Lecture: WF 9:40am-11:55am starting Jan 24
- During virtual instruction, we will be on Zoom. Zoom meeting ID: 949 9635 3137, Passcode: 3120
- During in-person instruction, we will be in Phillips Hall 101
Instructor: Peter Frazier
Recitation: Recitations meet starting the week of Jan 31.
- During virtual instruction, they will use the same zoom as lecture
- During in-person instruction, they will be in Rhodes 571
Piazza: is where announcements are posted. It also serves as a forum for students to post and answer questions. Piazza should be used to ask logistical questions and conceptual questions. You can enroll for piazza here.
ENGRC 3120: ENGRC 3120 is a companion course that focuses on the communication aspects of the material we teach in ORIE 3120. It will be particularly helpful when we tackle the project, in the second half of the course. We recommend it for students in ORIE 3120 who are interested in communication for its own sake, want to have extra help with clear communication in the project, want to interview well and be effective in an internship or a job, and/or need to satisfy their technical writing requirement.

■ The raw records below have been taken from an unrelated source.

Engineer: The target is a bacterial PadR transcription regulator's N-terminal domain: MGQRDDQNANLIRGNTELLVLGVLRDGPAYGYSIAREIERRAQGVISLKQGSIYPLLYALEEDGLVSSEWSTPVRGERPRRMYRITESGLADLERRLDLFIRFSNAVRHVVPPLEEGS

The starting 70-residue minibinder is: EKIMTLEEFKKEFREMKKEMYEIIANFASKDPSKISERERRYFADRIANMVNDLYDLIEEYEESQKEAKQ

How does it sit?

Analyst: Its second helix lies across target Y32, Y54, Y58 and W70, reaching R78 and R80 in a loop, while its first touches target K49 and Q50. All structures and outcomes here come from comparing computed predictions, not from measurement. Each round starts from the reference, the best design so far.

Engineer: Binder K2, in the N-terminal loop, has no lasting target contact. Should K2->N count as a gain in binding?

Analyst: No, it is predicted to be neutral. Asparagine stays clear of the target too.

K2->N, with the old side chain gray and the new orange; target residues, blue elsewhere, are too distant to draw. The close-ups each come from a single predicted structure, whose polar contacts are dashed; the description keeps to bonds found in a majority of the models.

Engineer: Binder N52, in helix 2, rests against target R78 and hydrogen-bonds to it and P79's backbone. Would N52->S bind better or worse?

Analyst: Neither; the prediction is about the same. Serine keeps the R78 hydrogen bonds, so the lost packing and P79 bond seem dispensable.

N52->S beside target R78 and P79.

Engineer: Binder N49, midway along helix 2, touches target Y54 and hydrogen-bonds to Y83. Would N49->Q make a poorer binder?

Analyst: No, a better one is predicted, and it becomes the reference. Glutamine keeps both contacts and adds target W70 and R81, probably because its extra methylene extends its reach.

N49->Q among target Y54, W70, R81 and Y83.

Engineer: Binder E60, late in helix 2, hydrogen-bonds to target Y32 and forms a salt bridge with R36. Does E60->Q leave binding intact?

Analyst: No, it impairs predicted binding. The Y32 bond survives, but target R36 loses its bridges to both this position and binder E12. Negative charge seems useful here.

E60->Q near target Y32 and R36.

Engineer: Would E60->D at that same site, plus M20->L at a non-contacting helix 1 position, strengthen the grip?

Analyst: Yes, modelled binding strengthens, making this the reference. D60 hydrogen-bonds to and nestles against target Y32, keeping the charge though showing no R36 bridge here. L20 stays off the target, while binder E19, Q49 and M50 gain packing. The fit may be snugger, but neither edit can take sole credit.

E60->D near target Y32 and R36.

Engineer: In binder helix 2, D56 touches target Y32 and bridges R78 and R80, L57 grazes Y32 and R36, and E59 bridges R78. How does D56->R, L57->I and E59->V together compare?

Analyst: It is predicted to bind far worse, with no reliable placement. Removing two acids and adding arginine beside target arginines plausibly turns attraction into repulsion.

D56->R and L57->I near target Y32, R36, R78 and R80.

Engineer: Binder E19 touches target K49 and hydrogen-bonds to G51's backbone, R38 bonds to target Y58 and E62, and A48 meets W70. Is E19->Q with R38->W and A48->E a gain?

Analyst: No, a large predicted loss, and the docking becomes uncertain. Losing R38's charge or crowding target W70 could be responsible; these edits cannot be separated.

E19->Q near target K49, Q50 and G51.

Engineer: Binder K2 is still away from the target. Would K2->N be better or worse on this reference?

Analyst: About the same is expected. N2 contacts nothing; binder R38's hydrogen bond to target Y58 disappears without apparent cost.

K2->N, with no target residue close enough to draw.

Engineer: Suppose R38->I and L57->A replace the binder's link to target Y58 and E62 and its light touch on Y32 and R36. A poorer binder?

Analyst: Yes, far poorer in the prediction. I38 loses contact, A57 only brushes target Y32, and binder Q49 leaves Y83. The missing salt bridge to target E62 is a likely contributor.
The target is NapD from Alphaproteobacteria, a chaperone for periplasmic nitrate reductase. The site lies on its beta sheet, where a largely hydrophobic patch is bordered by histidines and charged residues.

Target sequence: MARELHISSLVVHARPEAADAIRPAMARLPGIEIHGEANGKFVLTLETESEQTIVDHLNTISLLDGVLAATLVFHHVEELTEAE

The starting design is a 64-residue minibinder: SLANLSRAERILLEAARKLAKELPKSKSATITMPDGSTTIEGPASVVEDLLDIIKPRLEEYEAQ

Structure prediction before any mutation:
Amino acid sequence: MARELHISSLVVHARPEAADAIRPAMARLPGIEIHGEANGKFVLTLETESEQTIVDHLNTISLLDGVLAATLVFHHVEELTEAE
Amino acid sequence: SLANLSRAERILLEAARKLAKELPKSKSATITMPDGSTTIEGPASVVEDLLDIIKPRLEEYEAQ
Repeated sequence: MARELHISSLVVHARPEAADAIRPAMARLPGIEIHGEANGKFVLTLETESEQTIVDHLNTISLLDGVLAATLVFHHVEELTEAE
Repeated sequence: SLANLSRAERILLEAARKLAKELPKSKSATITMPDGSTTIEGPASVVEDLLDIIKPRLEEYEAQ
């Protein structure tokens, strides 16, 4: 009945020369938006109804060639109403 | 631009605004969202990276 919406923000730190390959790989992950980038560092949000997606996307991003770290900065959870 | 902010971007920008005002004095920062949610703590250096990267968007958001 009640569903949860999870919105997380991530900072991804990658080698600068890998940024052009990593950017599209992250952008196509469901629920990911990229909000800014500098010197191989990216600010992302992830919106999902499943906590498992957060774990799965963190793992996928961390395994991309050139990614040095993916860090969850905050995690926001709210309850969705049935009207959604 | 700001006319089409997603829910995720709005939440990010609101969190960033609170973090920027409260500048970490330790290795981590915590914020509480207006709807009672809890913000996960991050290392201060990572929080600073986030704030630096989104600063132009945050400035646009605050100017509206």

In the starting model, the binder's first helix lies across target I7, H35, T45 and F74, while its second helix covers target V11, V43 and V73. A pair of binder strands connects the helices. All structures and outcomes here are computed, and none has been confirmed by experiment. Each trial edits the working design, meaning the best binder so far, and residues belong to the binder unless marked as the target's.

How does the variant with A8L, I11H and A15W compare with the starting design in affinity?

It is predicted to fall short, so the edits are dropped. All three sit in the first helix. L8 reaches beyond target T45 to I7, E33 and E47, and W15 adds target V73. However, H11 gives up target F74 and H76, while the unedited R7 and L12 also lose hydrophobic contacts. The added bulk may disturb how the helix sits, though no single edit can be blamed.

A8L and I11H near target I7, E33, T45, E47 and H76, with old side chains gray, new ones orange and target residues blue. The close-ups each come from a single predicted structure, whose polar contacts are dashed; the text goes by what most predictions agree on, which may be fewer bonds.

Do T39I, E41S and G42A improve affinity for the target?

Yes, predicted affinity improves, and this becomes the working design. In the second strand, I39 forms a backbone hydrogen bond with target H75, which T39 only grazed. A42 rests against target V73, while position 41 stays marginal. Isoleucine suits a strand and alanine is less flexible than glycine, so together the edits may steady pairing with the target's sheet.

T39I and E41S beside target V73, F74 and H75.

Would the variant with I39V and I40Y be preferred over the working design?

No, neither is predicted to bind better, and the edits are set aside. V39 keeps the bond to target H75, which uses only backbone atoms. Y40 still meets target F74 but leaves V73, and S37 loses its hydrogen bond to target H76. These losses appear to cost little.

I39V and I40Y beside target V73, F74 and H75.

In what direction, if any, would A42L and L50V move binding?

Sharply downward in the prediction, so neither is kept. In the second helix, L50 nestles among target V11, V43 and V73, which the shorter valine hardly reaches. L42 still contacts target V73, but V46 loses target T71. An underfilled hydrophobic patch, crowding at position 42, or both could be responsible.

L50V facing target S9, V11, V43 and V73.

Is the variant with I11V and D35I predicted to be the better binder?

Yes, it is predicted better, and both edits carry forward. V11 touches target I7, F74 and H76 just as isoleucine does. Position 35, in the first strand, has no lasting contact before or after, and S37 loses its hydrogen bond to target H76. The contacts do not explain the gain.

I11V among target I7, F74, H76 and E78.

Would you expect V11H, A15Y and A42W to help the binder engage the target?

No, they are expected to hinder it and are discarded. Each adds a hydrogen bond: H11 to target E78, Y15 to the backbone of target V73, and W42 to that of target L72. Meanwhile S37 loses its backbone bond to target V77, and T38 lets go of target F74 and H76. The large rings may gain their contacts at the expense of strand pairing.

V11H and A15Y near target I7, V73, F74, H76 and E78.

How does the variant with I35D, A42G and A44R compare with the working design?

Office Hours: Office hours are the right venue for detailed help with installation issues or debugging. Office hours times and locations will be posted on the course calendar.
Gradescope: is where you will submit assignments and receive grades.
In-class questions: We will use polleverywhere, PollEv.com/orie3120, for in-class questions. To get credit, answer during lecture. During the virtual instruction period, if you are in a time zone where lecture overlaps with hours between 10:30pm and 8am, make a private post on piazza within 24 of the lecture with your location and answers to the poll to get credit.
Acknowledgment
This course has been built over several years by many dedicated teachers. The present instructor gratefully acknowledges Madeleine Udell, Frans Schalekamp, Peter Jackson, David Ruppert, John Callister and Michael Clarkson for their contributions to this course.